-- Extracted material follows --

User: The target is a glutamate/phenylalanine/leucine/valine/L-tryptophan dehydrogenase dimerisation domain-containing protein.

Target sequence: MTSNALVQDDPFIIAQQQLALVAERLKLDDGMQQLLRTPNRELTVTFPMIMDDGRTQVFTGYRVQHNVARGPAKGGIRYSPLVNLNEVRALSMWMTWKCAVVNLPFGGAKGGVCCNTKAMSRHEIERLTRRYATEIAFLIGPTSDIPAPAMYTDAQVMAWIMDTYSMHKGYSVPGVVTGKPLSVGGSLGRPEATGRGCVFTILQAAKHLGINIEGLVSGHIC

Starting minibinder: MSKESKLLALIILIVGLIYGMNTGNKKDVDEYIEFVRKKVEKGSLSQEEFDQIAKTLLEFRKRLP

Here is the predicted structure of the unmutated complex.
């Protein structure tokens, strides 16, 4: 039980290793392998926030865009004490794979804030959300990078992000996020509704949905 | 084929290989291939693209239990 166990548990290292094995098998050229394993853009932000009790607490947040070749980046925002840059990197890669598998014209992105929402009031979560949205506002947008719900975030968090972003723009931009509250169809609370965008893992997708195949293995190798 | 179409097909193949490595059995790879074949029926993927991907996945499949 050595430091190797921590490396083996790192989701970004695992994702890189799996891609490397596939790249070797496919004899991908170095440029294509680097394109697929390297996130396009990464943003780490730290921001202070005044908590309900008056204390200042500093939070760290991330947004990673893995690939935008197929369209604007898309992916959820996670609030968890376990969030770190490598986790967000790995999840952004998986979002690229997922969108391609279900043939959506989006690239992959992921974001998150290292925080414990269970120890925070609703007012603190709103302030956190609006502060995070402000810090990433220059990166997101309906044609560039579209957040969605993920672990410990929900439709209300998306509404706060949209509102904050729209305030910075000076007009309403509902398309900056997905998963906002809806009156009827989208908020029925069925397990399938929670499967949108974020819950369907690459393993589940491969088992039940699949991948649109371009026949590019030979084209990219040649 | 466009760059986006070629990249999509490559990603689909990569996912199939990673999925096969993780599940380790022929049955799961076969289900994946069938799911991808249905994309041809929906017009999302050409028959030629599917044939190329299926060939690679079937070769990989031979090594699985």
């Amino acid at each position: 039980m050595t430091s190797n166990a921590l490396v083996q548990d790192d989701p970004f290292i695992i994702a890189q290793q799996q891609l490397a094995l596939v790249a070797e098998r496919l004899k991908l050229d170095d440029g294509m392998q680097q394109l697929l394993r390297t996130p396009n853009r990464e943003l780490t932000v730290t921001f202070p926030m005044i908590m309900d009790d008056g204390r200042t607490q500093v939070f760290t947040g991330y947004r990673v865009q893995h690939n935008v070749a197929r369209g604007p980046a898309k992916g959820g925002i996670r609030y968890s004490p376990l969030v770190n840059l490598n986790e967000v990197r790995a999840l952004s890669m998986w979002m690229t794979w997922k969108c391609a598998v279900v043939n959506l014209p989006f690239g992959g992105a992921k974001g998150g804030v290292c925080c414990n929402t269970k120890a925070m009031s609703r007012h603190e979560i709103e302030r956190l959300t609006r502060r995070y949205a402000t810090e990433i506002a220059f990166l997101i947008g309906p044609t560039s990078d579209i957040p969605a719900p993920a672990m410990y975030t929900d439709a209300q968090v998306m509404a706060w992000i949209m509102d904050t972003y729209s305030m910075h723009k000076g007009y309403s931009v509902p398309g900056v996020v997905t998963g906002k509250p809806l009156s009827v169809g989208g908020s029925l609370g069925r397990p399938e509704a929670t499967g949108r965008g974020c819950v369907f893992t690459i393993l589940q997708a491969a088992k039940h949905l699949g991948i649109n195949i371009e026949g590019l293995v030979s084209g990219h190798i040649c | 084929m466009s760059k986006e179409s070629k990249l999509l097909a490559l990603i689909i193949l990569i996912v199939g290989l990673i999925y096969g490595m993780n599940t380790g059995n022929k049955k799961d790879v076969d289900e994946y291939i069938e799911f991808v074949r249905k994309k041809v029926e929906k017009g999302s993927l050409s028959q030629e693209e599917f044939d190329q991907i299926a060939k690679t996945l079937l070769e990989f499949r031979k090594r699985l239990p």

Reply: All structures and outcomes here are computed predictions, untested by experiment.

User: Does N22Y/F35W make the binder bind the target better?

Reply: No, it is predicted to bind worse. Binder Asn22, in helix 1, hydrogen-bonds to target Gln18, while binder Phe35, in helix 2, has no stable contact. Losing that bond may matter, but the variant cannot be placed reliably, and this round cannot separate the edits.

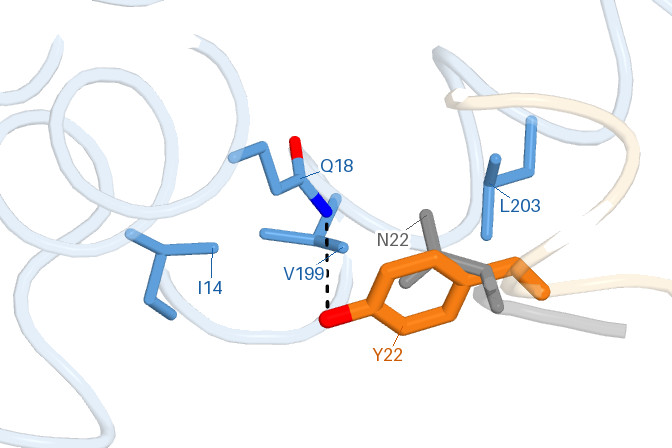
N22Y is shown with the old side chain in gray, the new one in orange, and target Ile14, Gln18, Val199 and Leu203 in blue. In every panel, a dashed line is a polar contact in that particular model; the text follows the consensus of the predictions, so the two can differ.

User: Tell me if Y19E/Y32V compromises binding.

-- Extracted material concluded --
-- Extracted material follows --

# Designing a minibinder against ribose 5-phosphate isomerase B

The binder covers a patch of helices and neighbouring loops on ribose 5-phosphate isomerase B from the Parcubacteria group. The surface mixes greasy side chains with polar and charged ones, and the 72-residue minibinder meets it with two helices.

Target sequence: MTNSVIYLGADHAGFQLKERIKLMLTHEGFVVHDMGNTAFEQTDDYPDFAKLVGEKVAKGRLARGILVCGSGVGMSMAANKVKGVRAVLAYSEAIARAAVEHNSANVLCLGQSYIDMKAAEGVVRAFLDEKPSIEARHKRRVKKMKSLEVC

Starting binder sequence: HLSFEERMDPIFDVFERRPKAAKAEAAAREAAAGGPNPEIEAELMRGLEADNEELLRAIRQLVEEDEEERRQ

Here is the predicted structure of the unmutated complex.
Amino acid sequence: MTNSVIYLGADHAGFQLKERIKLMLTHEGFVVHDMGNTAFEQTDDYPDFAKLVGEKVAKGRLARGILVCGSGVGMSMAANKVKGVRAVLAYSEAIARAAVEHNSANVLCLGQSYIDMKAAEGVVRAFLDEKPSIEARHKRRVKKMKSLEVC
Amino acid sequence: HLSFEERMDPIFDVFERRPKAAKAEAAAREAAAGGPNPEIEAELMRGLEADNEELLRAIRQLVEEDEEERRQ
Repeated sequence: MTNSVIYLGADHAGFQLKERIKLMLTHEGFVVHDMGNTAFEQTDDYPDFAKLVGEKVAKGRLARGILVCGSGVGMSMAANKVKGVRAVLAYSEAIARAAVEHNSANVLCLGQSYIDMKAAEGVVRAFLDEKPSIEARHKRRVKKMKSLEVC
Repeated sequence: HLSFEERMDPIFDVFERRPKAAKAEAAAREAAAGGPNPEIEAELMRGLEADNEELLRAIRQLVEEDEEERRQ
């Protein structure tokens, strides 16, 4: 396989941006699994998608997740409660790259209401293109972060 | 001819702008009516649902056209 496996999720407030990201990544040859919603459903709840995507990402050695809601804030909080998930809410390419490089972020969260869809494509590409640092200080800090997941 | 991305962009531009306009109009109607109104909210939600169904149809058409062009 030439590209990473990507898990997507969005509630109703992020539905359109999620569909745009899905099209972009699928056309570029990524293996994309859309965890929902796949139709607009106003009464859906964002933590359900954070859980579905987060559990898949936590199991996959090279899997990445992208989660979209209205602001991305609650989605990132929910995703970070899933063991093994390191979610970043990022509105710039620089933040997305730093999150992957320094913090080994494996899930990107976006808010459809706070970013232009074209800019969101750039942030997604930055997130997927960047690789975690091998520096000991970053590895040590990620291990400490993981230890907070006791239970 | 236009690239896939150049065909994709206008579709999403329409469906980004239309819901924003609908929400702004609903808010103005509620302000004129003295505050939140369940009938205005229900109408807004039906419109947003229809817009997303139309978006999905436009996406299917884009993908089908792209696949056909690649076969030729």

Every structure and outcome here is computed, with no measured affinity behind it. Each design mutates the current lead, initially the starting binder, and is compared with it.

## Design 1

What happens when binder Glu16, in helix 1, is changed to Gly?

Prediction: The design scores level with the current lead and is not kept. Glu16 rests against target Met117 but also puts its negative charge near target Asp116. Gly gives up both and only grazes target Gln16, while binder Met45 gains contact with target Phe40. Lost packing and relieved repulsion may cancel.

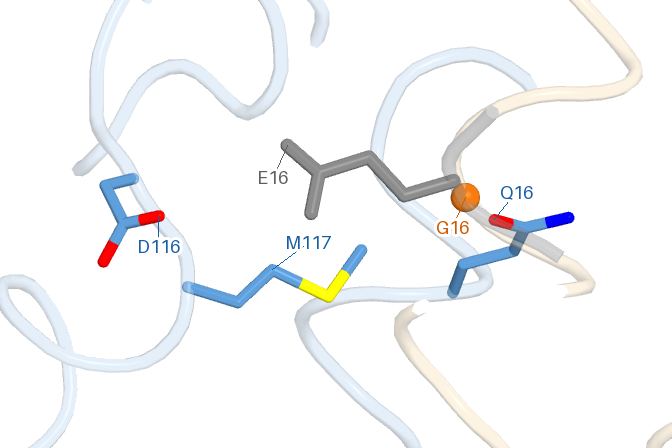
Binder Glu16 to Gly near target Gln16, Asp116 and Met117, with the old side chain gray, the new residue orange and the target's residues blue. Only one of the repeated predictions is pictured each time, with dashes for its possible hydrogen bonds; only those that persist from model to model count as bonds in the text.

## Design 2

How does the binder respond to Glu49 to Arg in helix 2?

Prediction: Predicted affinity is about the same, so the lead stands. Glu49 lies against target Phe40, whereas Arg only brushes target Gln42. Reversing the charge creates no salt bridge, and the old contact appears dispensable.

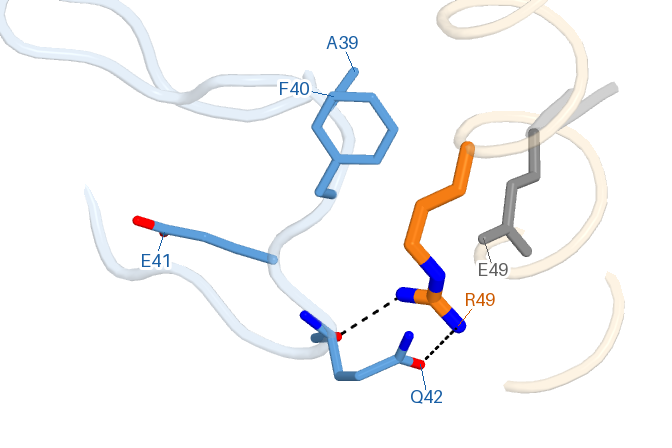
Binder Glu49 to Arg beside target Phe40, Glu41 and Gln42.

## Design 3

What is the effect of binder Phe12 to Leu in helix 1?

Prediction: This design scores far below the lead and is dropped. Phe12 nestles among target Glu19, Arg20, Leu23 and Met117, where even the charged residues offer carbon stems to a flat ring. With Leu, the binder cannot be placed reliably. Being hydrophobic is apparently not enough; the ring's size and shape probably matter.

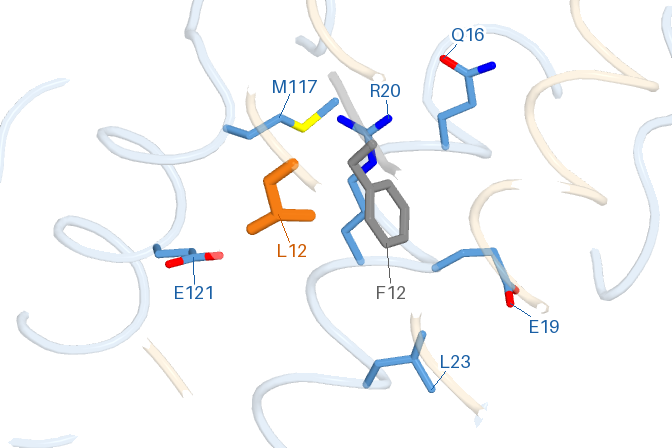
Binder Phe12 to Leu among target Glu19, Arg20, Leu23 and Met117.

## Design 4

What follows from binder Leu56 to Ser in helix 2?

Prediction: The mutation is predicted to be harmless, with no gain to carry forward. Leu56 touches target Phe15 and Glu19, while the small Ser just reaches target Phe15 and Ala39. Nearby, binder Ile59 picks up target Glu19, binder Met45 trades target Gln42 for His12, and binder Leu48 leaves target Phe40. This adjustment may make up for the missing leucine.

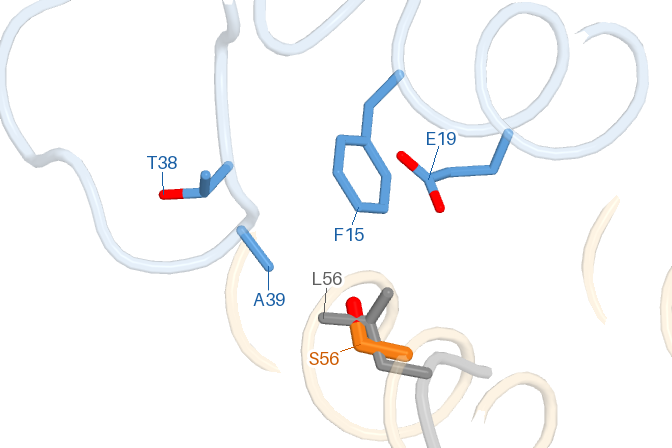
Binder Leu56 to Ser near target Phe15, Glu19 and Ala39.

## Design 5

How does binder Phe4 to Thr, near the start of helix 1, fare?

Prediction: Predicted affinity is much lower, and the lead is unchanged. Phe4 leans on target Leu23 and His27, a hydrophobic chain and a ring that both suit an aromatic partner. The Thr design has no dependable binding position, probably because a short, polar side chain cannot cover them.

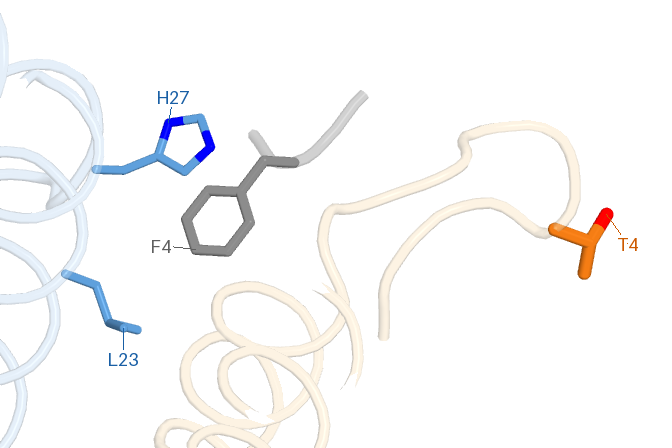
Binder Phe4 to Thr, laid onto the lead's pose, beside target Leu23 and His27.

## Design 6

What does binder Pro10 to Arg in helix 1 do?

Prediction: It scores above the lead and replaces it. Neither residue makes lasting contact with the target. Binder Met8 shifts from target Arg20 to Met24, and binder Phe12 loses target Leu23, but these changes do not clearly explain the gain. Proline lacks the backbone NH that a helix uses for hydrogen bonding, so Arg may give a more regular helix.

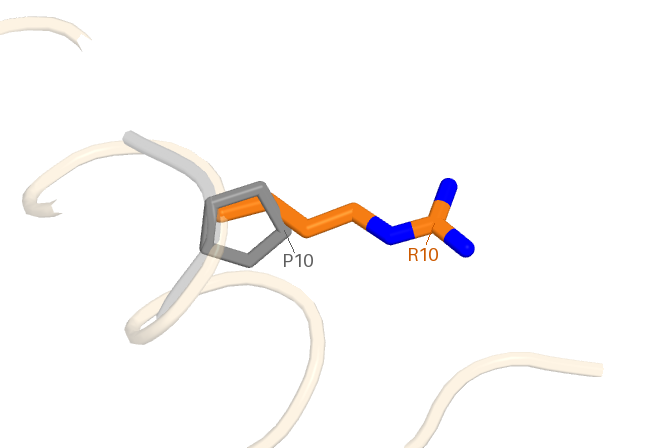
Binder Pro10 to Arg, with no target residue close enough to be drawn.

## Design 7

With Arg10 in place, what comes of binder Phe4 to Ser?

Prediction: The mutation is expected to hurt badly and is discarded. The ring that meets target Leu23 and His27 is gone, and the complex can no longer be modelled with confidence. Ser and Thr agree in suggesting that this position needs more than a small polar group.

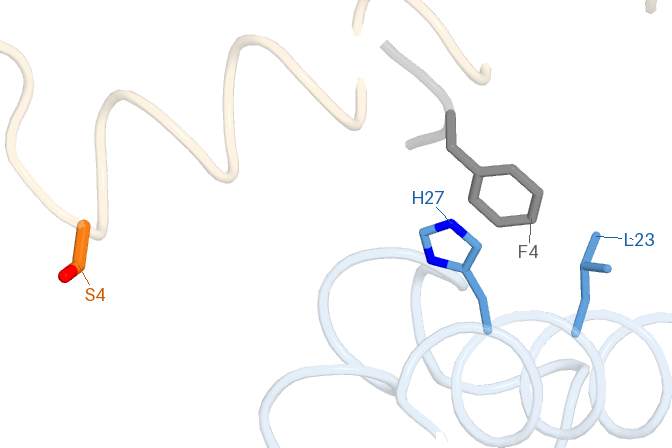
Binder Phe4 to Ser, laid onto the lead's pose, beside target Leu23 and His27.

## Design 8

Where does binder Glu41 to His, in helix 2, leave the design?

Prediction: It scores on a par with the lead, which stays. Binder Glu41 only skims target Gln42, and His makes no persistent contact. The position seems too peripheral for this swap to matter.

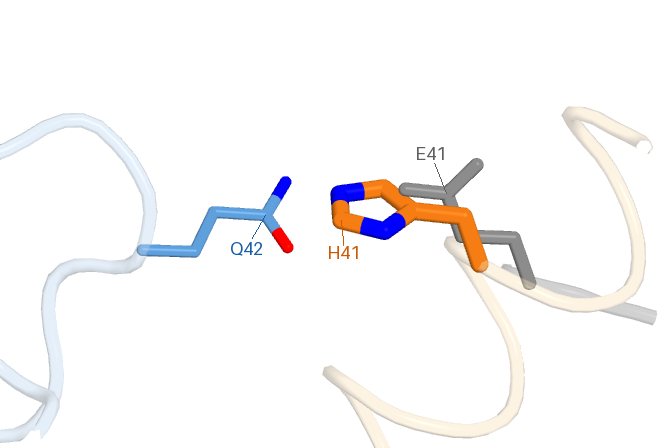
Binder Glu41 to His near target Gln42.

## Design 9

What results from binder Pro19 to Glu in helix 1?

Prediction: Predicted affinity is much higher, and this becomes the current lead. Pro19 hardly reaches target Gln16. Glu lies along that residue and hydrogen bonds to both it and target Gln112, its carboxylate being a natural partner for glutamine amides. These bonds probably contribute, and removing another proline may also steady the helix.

-- Extracted material concluded --

# [Problem details]
Look above for the line with "## Design 2" and the line with "How does binder", then copy exactly the lines from the first through the second, both kept, with no pictures.

# [Response area]
## Design 2

How does the binder respond to Glu49 to Arg in helix 2?

Prediction: Predicted affinity is about the same, so the lead stands. Glu49 lies against target Phe40, whereas Arg only brushes target Gln42. Reversing the charge creates no salt bridge, and the old contact appears dispensable.

Binder Glu49 to Arg beside target Phe40, Glu41 and Gln42.

## Design 3

What is the effect of binder Phe12 to Leu in helix 1?

Prediction: This design scores far below the lead and is dropped. Phe12 nestles among target Glu19, Arg20, Leu23 and Met117, where even the charged residues offer carbon stems to a flat ring. With Leu, the binder cannot be placed reliably. Being hydrophobic is apparently not enough; the ring's size and shape probably matter.

Binder Phe12 to Leu among target Glu19, Arg20, Leu23 and Met117.

## Design 4

What follows from binder Leu56 to Ser in helix 2?

Prediction: The mutation is predicted to be harmless, with no gain to carry forward. Leu56 touches target Phe15 and Glu19, while the small Ser just reaches target Phe15 and Ala39. Nearby, binder Ile59 picks up target Glu19, binder Met45 trades target Gln42 for His12, and binder Leu48 leaves target Phe40. This adjustment may make up for the missing leucine.

Binder Leu56 to Ser near target Phe15, Glu19 and Ala39.

## Design 5

How does binder Phe4 to Thr, near the start of helix 1, fare?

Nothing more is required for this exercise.